Veronica D’Incà, 38, riding a bicycle, was hit by a truck in February 2023 in Viale Brianza, leaving behind a 6-year-old girl. Cristina Scotia, 39 years old, holistic masseuse and personal trainer, died in the spring of the same year, hit by a concrete mixer on the bicycle path between Via Francesco Sforza and Corso di Porta Vittoria. According to the prosecutor’s office, the two women lost their lives not because of a tragic accident, but because of the alleged negligence of city managers who created irregular and disobedient bicycle lanes. Thus contributing to the dynamics of this fatal accident.

The former Mobility board member, now in charge of Territorial Concern, Marco Granelli, who has long been the symbolic face of the government led by Mayor Giuseppe Sala, risks a double penalty. Granelli signed an ordinance in 2020, in the midst of the pandemic, establishing a bicycle lane through Sforza. Also of concern to prosecutors is the final section of the cycle path that crosses Viale Monza and which, also in this case, would be permitted by council members. The Milan prosecutor’s office, yesterday with prosecutor Barbara Benzi and last September 25 with her colleague Mauro Clerici (both from the department headed by deputy Tiziana Siciliano) insisted on a sentence: one year and four months for D’Incà’s death and one year for Scotland’s death. Punishments were also requested in the D’Incà case for the truck driver and manager of Palazzo Marino. And in the case of Scotland, two years and four months for a freight forwarder who may decide to seek a plea bargain.

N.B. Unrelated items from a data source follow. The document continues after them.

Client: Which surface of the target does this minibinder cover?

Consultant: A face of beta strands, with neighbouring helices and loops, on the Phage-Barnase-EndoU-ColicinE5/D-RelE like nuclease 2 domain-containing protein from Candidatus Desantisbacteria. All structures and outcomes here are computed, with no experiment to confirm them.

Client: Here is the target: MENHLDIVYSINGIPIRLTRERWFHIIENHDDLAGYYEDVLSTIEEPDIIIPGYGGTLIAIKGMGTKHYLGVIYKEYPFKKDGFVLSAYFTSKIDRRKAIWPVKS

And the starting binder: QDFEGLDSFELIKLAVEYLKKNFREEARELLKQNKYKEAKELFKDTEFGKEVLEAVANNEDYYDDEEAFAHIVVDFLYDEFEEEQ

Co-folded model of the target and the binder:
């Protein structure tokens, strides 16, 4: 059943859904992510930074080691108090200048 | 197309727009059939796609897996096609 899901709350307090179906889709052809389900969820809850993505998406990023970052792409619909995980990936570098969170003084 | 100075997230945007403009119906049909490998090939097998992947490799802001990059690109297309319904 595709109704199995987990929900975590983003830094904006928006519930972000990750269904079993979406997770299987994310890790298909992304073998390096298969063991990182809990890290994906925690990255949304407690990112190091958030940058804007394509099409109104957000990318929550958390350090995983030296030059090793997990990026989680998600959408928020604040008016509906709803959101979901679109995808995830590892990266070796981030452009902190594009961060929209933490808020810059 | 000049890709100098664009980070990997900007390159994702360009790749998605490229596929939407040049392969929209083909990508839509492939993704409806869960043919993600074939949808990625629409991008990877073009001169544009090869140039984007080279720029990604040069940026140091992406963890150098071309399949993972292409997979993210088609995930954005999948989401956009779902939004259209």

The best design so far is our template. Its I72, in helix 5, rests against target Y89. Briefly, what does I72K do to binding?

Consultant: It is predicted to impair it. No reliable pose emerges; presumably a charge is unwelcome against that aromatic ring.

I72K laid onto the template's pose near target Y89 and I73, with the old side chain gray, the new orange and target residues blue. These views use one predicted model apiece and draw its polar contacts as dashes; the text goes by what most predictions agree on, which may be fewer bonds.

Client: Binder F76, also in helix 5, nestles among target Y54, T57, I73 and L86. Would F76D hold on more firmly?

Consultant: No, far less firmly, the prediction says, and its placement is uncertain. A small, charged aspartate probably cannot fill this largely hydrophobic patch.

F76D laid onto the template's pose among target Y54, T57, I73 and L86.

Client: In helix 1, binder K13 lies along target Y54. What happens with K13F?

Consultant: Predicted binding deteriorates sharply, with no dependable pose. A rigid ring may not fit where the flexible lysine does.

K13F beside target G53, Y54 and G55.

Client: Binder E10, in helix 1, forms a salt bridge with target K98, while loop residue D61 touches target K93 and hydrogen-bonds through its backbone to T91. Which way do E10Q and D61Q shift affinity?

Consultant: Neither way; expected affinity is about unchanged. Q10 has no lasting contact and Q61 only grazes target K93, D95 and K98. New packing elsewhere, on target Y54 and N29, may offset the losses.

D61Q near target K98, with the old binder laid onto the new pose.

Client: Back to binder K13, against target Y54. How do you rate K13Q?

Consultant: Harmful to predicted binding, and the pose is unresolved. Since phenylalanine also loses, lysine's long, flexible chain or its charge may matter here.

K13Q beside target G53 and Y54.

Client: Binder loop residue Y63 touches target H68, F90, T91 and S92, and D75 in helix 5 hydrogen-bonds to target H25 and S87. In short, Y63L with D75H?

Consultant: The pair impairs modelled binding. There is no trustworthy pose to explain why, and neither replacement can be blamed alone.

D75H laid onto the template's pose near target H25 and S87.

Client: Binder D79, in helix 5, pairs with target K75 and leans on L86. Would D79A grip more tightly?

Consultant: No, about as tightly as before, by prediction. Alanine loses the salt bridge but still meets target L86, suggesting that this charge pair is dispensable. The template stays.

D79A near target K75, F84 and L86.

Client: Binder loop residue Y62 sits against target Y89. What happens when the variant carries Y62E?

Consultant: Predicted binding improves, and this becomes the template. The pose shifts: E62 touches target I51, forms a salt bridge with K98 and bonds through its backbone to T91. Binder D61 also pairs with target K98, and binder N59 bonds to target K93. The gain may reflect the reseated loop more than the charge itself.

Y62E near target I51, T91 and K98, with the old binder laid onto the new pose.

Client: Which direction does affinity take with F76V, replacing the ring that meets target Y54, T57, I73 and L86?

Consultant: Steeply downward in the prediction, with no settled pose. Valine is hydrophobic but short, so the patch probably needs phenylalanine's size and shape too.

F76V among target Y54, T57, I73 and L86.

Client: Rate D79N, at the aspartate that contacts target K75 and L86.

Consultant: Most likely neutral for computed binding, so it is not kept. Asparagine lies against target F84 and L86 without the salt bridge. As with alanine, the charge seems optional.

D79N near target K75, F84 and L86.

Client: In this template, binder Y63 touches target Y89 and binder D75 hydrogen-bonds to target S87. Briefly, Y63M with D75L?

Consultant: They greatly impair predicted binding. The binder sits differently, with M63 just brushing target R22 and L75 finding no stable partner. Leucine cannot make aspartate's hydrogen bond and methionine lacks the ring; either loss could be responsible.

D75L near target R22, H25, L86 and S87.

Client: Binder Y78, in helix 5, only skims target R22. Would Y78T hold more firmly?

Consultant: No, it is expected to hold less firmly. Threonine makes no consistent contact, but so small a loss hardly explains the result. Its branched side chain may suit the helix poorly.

Judge Alberto Carboni will decide on the trial of the two highway victims on December 17, after the prosecutor’s answer to yesterday’s defense arguments at the trial. In the investigation into Scotland’s death, as prosecutors highlighted, there were no protective barriers separating the car lane from the cycle lane. As stated in the notice of the conclusion of the investigation, near the Sormani Library, the lane on Via Sforza, which was authorized as a trial for one year by the Ministry of Transport, was then accompanied by “signs that do not comply with the provisions of the Highway Code (…) because they conflict” and “might cause confusion among road users” and “increase the danger”.

In essence, the track had been painted on the ground and with supposedly obscure signs at the corners, at the top of the traffic lights. Granelli, along with defender Franco Rossi Galante and the other accused city managers, instead provided a brief report to highlight that the behavior of government representatives was commonplace.